Conventional municipal management systems are unable to tackle this situation. Nor should we expect them to, as the relevant controls are with higher levels of government, not directly accountable to local electorates. In India, local urban governance systems were fragile in the nature of their constitution when the centralized government system was adopted sixty years ago. Economic globalization forces have clearly exposed the fractures of governance.

That conventional government planning, regulation and service provision need to change was agreed over a decade ago at the UN Habitat conference at Istanbul in 1996. The Habitat Agenda adopted then focuses on improving governance, and introduces the concept of the ‘inclusive city’ that responds to the needs of all citizens, and especially the poor and marginalized.The New Urban Governance concept recognizes that ‘good urban governance is characterized by the interdependent principles of sustainability, equity, efficiency, transparency and accountability, security, civic engagement and citizenship’.

There is a difference between ‘government’ and ‘governance’. The formal institutions of the state form the government.
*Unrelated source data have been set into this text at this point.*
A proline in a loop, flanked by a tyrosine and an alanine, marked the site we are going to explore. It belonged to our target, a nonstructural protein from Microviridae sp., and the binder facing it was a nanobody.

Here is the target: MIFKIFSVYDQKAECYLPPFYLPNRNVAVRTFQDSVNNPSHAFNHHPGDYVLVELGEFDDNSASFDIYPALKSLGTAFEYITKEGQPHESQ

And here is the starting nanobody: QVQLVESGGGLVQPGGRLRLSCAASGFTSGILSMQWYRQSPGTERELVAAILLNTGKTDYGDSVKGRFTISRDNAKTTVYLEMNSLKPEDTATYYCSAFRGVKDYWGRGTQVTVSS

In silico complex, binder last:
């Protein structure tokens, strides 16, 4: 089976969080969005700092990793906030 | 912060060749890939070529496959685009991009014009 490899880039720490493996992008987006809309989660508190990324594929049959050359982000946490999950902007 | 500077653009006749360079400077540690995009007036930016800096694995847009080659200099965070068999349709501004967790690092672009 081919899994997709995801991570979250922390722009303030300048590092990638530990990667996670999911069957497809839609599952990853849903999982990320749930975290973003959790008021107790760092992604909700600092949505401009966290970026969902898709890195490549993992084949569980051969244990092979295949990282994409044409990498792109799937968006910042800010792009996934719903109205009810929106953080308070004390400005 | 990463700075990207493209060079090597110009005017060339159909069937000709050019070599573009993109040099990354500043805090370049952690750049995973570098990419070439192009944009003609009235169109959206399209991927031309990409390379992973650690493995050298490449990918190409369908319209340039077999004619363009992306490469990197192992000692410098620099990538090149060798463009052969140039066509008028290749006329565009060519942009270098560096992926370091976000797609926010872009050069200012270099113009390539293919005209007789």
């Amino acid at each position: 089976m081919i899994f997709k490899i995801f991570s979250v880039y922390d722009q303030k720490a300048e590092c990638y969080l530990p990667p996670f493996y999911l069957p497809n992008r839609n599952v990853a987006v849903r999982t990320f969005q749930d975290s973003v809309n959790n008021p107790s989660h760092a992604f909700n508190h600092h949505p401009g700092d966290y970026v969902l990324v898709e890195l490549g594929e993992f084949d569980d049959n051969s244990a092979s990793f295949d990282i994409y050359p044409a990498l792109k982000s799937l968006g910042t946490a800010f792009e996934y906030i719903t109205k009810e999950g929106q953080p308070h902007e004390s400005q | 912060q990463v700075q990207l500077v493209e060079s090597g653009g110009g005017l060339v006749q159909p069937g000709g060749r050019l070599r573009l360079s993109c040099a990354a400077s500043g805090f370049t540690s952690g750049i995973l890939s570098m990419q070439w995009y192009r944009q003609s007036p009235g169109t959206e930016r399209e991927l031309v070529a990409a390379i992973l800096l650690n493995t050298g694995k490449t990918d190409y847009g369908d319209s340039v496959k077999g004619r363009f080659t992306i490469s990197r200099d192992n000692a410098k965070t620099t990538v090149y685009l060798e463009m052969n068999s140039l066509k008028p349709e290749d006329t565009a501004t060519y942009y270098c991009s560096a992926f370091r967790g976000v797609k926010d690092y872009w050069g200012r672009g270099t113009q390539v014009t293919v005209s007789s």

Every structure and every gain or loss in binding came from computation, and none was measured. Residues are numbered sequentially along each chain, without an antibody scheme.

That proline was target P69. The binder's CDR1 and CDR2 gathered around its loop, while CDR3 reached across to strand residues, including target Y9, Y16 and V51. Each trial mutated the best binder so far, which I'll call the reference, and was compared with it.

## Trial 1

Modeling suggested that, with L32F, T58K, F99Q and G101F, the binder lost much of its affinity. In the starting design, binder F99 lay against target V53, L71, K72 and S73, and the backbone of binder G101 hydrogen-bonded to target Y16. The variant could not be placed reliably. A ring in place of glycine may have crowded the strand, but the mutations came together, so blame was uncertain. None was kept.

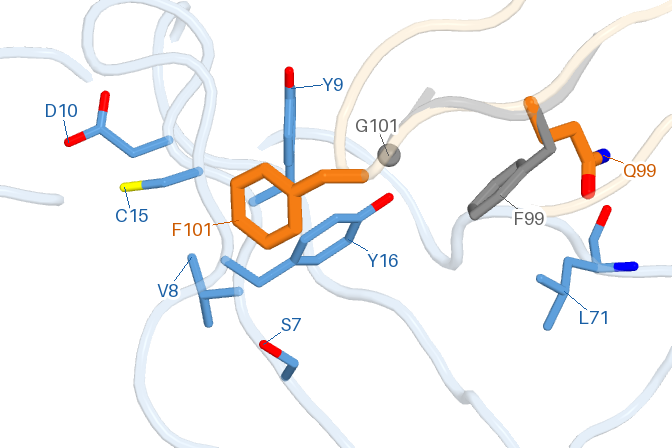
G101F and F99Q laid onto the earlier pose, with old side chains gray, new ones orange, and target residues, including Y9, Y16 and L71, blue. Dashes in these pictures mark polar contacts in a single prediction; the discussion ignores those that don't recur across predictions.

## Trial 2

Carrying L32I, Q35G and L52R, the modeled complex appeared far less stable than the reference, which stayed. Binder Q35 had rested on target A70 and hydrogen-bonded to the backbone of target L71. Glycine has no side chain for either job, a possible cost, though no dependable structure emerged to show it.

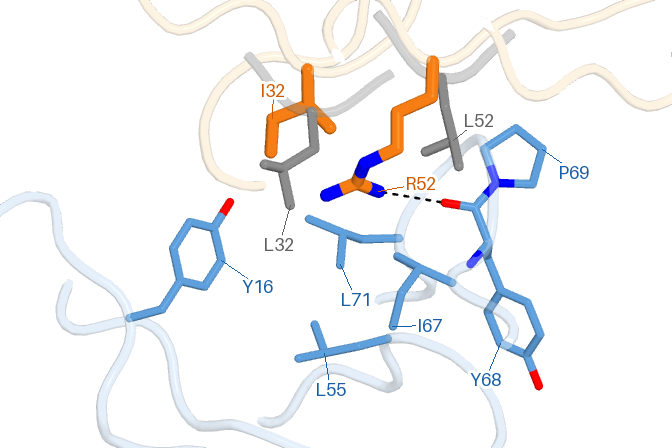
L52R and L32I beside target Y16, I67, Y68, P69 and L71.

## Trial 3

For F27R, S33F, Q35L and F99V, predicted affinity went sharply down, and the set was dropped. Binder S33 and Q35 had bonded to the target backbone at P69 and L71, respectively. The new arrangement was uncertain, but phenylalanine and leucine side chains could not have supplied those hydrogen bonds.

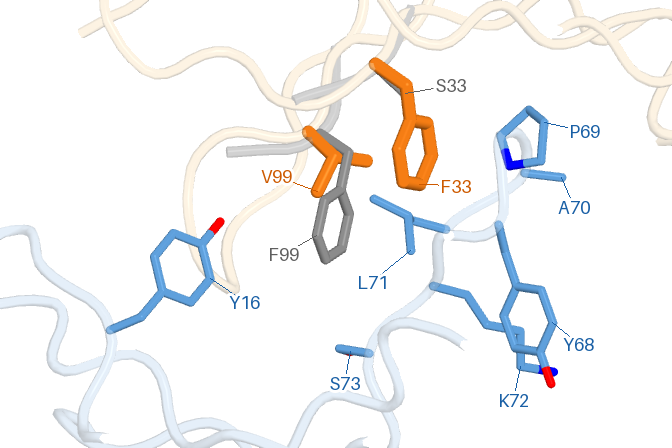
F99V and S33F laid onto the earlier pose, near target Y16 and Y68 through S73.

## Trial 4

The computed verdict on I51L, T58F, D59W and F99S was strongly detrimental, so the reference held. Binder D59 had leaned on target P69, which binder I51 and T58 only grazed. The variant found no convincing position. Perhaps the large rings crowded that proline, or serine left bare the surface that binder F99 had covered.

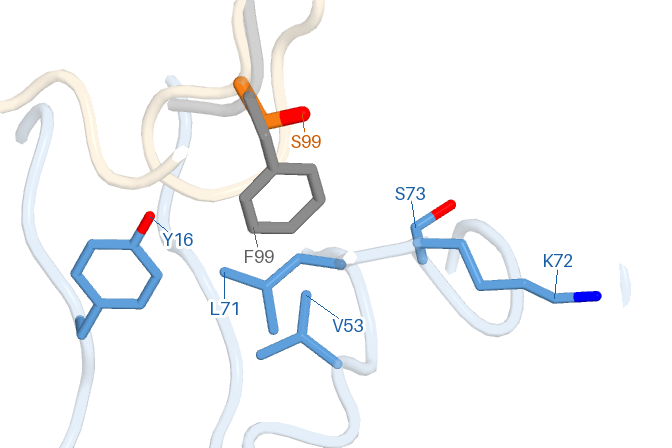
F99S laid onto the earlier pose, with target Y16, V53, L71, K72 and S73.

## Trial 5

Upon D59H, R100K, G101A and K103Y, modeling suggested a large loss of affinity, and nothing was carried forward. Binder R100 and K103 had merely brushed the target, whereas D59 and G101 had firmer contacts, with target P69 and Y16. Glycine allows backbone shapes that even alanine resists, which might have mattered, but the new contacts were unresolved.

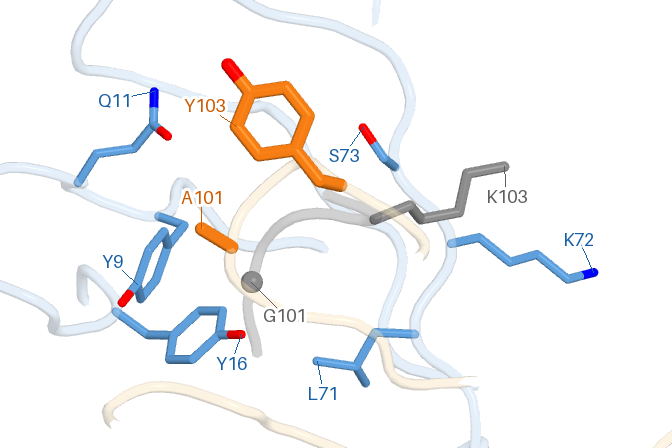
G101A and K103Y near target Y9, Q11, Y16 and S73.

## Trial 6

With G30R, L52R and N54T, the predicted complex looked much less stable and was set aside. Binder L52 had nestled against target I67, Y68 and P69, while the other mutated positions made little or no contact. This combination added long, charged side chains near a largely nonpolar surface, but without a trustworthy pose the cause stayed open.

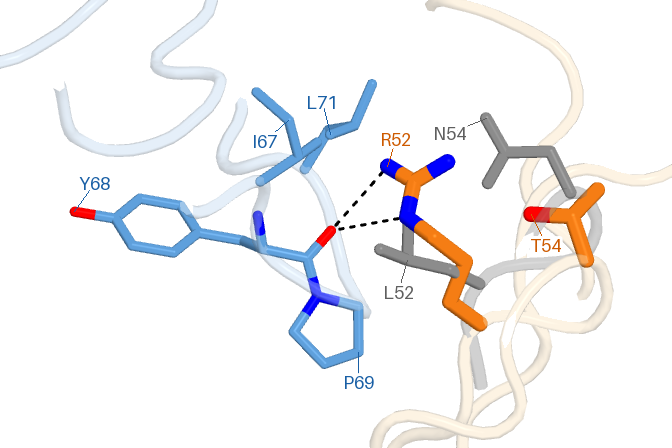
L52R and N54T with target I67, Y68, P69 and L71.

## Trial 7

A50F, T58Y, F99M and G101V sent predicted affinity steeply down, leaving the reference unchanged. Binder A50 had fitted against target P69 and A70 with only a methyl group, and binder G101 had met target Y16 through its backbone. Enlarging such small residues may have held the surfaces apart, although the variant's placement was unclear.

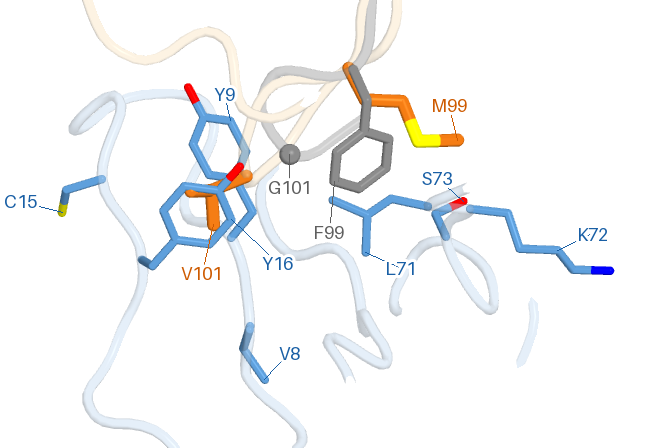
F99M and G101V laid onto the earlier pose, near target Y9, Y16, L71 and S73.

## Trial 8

Governance however refers to the processes of decision-making and implementation of decisions. It recognizes that many different actors are in play in the processes of decision-making, or should be. Those who are typically marginalized – such as women from poorer communities – get an equitable voice in the process of decision-making.

In India, the 73rd and 74th constitutional amendments of the early 90s expected to devolve power to local government bodies, were steps towards decentralization and subsidiarity. The central government’s Jawaharlal Nehru National Urban Renewal Mission is driving reforms to fully devolve municipal functions and enhance financial autonomy of city governments, and encourage community participation through creation of ‘area sabhas’ which are parallel to village assemblies.

Experience hasn’t already proved that greater participation results in poverty reduction. The emphasis is on processes and on creating the forums for participation and engagement.

It is the government’s job to provide an enabling framework (unless of course, the framework itself has to be first demanded by citizen action). Once this is done, people are expected to exercise ‘citizenship’ and participate in decisions on planning and managing their neighbourhoods and cities. It is in the hands of citizens to make use of the framework – to negotiate, build consensus and resolve conflicts, and raise their own capacities for informed participation.

For this, city governments or citizens groups may also have to create the framework for information generation, making it widely available, review etc. Governance goes hand in hand with engagement in a process of knowledge enhancement – of the nature of poverty, of the difference between income poverty and measures that mitigate poverty, of how to create systems that combine poverty reduction with environmental impact reduction, of how everyone benefits by combining the two goals of reducing poverty and environmental impact. And since it is not always clear what will work, a combination of precaution and willingness to experiment is needed.

There is work to be done by government, community groups and NGOs and by citizens to understand for themselves how to address poverty and environmental impacts, and with each other to decide what actions to take, how to review such actions and engage in the business of democratic governance.